Lecture 4 - Inflammation Flashcards
Define inflammation.
The body’s natural response to harmful stimuli, such as pathogens, damaged cells, or irritants. A protective mechanism aimed at removing harmful stimuli and initiating tissue repair.
List the cardinal signs of inflammation.
Redness, swelling, edema, loss of function, heat
The purpose of inflammation is to ______ and _______ the injuries agent. There are both ____ and _____ forms of inflammation.
localize; eliminate; acute; chronic
Describe acute inflammation and list the types of responses.
Immediate & early response to tissue injury; vasodilation, vascular leakage & edema
Describe the process of acute inflammation.
Bacteria trigger macrophages to release cytokines & chemokines, vasodilation & increased vascular permeability cause redness/heat/swelling, inflammatory cell migrate to tissue, releasing inflammatory mediators that cause pain
Vasodilation: Mast cells will degranulate and secrete ____ from their _____.
histamine; granules
What does leukocytosis mean?
Increase in white blood cells.
What is hyperemia?
An increase in blood flow to a particular tissue or organ.
What is vasodilation?
Brief arteriolar vasoconstriction followed by vasodilation, accounts for warmth & redness, opens microvascular beds, increased intravascular pressure causes early transudate into interstitium.
What is vascular leakage?
Vascular permeability/leakiness commences (cells, proteins, fluids goes into the surrounding tissues from the blood vessels to localize & eliminate), transudate gives way to exudate, increases interstitial osmotic pressure…edema
Leukocytes leave the vasculature routinely through the following sequence of events:
They are then free to participate in:
Margination and rolling, Adhesion and transmigration, Chemotaxis and activation; Phagocytosis and degranulation, Leukocyte-induced tissue injury
Describe rolling adhesion.
With increased vascular permeability, fluid leaves the vessel causing leukocytes to “marginate” along endothelial surface.

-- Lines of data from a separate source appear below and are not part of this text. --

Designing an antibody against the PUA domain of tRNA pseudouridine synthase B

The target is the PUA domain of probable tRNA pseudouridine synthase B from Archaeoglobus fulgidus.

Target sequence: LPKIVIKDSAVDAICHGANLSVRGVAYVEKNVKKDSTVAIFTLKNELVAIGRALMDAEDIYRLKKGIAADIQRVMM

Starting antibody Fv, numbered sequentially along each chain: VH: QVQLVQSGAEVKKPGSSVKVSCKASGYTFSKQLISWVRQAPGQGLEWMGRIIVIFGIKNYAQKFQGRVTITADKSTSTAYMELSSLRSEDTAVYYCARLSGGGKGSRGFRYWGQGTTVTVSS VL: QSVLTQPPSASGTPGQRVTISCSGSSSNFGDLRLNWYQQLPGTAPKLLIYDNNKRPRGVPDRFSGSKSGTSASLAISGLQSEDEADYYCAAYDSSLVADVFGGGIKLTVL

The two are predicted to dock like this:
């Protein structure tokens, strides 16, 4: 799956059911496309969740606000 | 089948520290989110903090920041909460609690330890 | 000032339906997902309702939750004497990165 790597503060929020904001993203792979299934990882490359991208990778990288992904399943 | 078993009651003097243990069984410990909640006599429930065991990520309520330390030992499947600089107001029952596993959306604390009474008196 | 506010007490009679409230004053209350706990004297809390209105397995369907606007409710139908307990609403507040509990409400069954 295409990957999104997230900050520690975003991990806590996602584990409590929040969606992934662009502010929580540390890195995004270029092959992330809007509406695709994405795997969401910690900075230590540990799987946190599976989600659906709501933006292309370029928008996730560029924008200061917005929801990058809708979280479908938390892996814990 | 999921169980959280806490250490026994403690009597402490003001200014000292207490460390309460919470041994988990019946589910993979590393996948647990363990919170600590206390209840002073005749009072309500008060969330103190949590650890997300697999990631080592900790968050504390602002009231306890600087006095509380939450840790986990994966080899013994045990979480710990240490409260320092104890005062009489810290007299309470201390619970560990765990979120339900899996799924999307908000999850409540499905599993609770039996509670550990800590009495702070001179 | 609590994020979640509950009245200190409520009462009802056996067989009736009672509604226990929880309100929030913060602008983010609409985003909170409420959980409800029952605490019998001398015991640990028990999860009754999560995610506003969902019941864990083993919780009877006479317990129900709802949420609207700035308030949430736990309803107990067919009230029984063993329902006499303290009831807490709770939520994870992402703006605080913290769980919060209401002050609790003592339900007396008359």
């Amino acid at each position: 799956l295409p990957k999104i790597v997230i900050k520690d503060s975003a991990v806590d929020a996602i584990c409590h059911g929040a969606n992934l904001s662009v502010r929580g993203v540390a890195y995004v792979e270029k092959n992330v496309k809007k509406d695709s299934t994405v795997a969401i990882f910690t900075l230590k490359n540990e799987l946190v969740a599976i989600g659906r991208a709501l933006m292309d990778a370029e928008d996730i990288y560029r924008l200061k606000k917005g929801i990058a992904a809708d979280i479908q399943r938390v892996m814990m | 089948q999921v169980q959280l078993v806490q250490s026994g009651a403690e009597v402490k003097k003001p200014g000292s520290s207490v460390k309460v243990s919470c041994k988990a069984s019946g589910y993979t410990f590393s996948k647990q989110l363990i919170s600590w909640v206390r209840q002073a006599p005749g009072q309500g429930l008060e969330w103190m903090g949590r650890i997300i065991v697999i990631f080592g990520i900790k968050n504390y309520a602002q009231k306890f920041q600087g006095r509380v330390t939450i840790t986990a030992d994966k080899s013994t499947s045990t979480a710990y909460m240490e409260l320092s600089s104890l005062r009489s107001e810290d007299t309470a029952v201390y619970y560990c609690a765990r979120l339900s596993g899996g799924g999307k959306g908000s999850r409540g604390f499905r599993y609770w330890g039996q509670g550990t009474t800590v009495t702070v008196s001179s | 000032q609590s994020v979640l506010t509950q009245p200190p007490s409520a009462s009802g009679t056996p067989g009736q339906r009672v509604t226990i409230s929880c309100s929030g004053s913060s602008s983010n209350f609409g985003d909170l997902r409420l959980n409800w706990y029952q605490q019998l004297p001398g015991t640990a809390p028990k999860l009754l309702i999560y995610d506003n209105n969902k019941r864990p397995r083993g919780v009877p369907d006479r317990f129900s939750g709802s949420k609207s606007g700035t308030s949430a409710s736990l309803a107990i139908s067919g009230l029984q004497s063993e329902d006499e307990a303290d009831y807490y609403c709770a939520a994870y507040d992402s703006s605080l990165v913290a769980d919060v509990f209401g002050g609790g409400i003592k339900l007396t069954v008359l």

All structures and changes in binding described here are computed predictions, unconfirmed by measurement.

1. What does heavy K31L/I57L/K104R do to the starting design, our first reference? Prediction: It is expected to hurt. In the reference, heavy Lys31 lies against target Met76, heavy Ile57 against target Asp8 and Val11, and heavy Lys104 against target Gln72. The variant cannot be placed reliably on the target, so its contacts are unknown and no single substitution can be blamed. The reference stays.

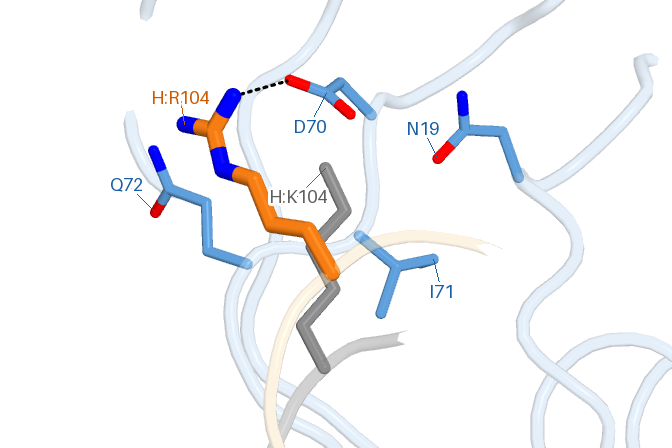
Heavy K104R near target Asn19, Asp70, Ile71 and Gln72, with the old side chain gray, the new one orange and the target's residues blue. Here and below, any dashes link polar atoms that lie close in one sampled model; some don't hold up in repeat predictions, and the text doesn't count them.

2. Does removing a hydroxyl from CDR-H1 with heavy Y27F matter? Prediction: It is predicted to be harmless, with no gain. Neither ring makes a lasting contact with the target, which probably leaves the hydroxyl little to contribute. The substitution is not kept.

As complementary surface adhesion mole.s, they briefly stick & release causing the leukocyte to roll along the endothelium until it eventually comes to a stop as mutual adhesion reaches a peak.
Explain chemotaxis and activation.
Leukocytes extend pseudopods with overlying surface adhesion molecules (integrins) that bind ECM during chemotaxis and undergo activation by preparing AA metabolites from phospholipids. Then prepare for degranulation & release of lysosomal enzymes. Then regulate leukocyte adhesion molecule affinity as needed.
Describe the process of phagocytosis and degranulation.
Once at site of injury, leukocytes recognize &attach to Fc fragments of antibodies and complement components. They engulf and kill microbes. Triggers an oxidative burst engulfment & formation of vacuole which fuses w/ lysosomal granule membrane. Granules discharge within phagolysosome and extracellularly (degranulation).
Describe the degranulation and cleanup.
Reactive end-products are only active within phagolysosome.
Hydrogen peroxide broken down to water and oxygen by catalase.
Dead microorganisms degraded by lysosomal acid hydrolases.